§ WHAT TO PRODUCE: All lines with the word "Client" are to be found and copied from the listing.

§ ENTRIES PROVIDED:
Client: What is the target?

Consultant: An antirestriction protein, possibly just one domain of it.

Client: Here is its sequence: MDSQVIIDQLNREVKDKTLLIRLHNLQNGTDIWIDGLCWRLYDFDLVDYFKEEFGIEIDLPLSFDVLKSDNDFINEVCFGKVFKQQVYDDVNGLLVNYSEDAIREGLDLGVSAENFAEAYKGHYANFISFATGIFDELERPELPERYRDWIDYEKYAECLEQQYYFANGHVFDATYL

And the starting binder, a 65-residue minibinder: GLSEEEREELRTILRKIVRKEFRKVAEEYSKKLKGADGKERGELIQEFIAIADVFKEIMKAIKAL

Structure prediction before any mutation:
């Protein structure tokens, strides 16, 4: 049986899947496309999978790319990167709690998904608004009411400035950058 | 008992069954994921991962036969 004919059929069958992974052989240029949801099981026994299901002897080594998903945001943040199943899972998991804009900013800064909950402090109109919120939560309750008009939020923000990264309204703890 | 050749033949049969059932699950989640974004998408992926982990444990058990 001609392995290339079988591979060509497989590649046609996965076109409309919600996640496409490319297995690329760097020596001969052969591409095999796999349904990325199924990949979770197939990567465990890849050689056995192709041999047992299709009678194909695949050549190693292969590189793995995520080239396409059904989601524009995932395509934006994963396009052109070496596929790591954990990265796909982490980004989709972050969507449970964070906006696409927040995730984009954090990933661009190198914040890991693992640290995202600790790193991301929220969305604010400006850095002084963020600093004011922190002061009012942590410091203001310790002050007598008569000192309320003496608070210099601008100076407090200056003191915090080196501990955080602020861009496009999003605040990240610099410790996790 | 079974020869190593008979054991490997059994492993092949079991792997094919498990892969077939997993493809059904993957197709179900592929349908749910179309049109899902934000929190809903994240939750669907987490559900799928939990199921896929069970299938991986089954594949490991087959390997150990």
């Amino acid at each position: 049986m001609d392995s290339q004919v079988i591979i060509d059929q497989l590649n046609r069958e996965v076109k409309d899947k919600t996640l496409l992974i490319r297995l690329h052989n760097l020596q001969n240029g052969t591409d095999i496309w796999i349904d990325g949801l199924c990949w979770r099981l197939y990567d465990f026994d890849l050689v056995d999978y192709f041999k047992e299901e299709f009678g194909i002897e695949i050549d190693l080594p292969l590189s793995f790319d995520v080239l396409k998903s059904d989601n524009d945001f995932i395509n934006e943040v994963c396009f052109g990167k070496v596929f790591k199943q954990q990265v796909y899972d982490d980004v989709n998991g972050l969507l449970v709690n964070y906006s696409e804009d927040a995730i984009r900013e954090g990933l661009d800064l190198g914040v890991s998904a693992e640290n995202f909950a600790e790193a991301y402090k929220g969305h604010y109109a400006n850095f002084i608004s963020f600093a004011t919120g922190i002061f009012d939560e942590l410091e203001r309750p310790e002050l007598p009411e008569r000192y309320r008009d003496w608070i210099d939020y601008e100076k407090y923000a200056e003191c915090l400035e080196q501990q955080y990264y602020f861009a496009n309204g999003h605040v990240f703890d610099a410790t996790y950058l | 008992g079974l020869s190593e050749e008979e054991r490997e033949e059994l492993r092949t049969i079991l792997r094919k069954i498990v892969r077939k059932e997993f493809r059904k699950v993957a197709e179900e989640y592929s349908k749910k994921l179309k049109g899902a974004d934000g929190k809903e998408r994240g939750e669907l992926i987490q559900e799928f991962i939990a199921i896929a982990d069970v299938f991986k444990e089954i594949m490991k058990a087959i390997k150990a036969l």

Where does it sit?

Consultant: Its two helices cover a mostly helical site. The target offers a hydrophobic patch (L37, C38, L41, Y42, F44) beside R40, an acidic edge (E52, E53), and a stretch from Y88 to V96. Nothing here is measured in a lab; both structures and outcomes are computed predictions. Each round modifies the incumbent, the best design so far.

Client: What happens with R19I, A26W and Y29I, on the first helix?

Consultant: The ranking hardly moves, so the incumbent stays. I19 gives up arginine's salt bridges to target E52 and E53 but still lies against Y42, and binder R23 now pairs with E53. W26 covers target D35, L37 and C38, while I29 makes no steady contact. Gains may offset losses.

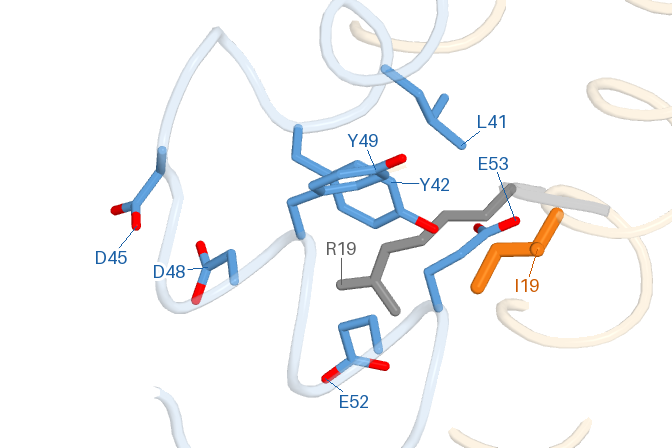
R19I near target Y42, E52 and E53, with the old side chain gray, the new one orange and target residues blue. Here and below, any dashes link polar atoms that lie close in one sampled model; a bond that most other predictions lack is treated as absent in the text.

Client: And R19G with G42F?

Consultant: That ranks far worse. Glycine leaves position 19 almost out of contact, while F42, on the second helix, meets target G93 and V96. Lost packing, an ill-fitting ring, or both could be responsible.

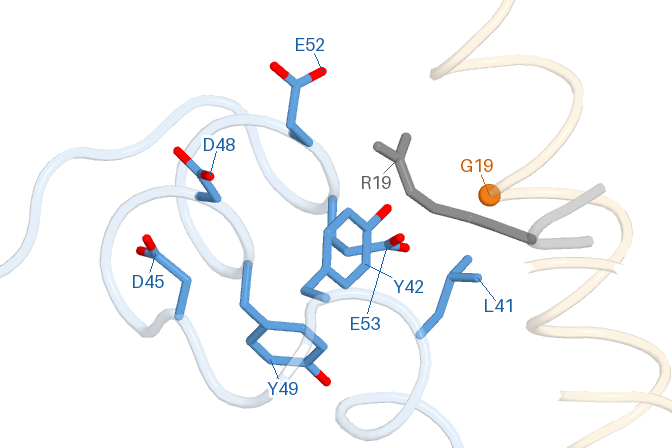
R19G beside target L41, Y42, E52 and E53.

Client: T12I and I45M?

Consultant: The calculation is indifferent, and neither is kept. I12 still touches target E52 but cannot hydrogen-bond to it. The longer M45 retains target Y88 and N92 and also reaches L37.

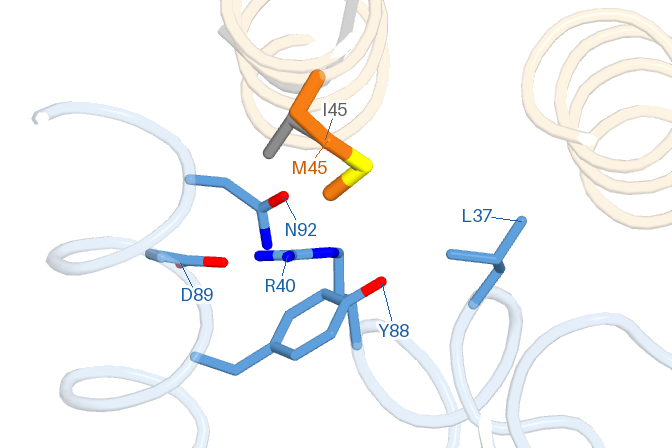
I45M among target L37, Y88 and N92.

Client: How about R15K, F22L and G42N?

§ SOLUTION:
Client: What is the target?
Client: Here is its sequence: MDSQVIIDQLNREVKDKTLLIRLHNLQNGTDIWIDGLCWRLYDFDLVDYFKEEFGIEIDLPLSFDVLKSDNDFINEVCFGKVFKQQVYDDVNGLLVNYSEDAIREGLDLGVSAENFAEAYKGHYANFISFATGIFDELERPELPERYRDWIDYEKYAECLEQQYYFANGHVFDATYL
Client: What happens with R19I, A26W and Y29I, on the first helix?
Client: And R19G with G42F?
Client: T12I and I45M?
Client: How about R15K, F22L and G42N?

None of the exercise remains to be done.